Items from a data source:
....
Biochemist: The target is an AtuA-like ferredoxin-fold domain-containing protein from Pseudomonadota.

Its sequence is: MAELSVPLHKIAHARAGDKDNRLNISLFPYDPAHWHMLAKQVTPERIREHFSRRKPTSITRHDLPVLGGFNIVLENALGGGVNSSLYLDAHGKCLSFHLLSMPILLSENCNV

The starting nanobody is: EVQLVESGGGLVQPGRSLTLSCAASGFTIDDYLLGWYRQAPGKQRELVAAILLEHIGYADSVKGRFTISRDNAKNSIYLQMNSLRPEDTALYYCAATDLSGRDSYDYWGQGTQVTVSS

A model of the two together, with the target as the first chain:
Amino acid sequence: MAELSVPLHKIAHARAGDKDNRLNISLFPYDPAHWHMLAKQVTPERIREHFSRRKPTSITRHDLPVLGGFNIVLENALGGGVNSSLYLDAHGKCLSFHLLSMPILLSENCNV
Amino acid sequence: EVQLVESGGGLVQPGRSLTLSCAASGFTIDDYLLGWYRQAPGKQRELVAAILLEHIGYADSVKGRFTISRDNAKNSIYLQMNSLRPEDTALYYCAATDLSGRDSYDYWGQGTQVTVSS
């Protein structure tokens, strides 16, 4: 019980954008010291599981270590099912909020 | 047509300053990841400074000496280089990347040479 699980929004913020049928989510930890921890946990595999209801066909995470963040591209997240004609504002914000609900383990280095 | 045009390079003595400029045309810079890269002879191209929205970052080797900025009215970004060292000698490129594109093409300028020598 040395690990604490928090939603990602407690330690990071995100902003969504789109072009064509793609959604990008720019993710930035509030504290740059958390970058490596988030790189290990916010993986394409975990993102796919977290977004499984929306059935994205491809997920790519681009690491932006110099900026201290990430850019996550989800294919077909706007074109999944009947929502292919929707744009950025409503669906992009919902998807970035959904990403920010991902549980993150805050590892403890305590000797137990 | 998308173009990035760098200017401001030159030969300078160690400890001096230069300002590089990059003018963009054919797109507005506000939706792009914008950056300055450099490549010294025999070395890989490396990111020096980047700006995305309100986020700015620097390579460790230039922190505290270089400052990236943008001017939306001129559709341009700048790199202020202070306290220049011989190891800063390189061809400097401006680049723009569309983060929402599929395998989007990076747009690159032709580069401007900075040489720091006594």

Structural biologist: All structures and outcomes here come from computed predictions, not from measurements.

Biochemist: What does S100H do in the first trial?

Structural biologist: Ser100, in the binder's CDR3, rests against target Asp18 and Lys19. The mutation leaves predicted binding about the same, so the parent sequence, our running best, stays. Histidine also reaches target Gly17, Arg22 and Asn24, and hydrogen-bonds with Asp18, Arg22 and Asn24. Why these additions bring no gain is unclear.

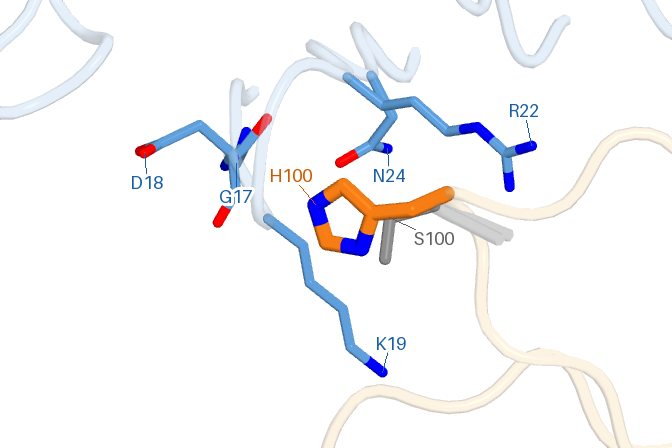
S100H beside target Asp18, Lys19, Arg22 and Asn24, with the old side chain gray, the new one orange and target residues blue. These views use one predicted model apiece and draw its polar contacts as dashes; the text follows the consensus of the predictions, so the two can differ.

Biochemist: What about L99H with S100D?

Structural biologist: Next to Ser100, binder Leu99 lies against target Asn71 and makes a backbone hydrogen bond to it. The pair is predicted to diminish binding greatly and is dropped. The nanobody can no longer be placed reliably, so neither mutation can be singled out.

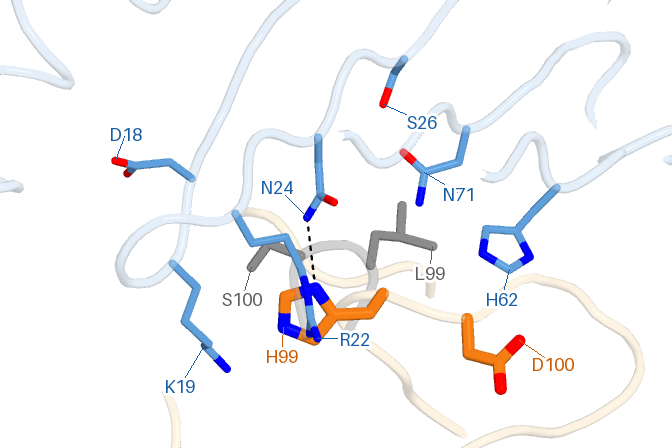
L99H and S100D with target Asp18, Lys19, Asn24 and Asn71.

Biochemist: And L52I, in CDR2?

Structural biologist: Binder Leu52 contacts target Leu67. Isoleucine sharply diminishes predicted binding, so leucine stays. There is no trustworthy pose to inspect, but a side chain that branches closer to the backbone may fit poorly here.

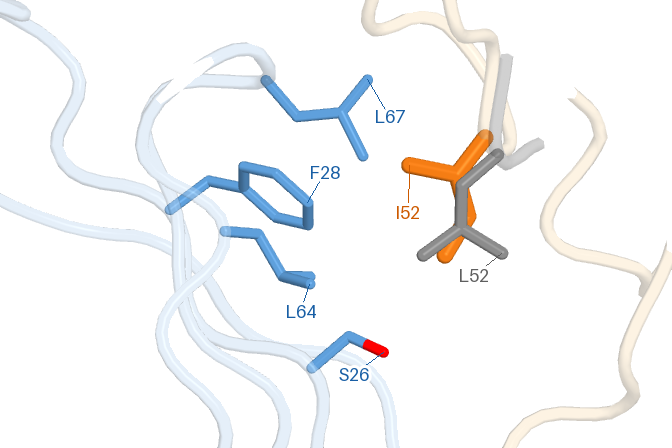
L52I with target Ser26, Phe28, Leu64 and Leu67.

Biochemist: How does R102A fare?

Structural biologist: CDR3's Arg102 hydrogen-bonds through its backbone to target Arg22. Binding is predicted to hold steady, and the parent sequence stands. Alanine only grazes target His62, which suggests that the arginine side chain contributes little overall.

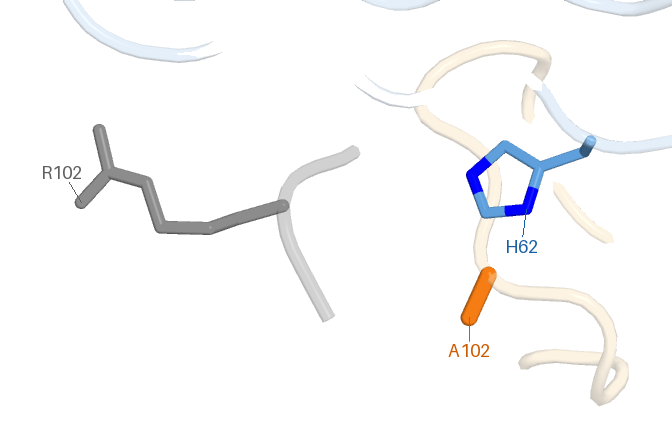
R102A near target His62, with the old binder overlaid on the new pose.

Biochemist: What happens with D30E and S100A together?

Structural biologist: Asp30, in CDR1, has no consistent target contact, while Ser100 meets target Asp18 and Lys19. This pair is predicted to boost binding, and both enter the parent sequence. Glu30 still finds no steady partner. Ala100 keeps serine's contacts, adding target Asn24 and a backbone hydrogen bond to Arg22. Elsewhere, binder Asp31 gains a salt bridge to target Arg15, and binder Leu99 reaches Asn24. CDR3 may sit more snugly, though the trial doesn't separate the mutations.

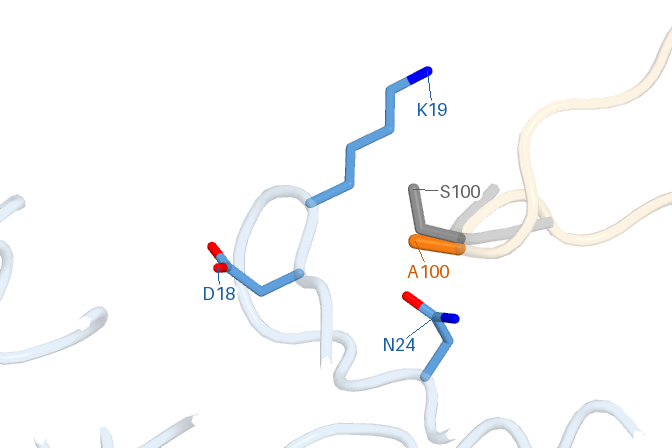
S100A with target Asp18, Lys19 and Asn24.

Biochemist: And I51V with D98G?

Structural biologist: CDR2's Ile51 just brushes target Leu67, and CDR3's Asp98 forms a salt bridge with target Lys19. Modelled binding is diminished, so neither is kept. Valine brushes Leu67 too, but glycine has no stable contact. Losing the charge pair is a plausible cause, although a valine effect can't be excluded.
....
Look above for the line holding "S100A with target Asp18, Lys19 and Asn24." and the line holding "Biochemist: And I51V with D98G?", then output exactly those two lines and every line between them, nothing more.

**WRITTEN ANSWER**
S100A with target Asp18, Lys19 and Asn24.

Biochemist: And I51V with D98G?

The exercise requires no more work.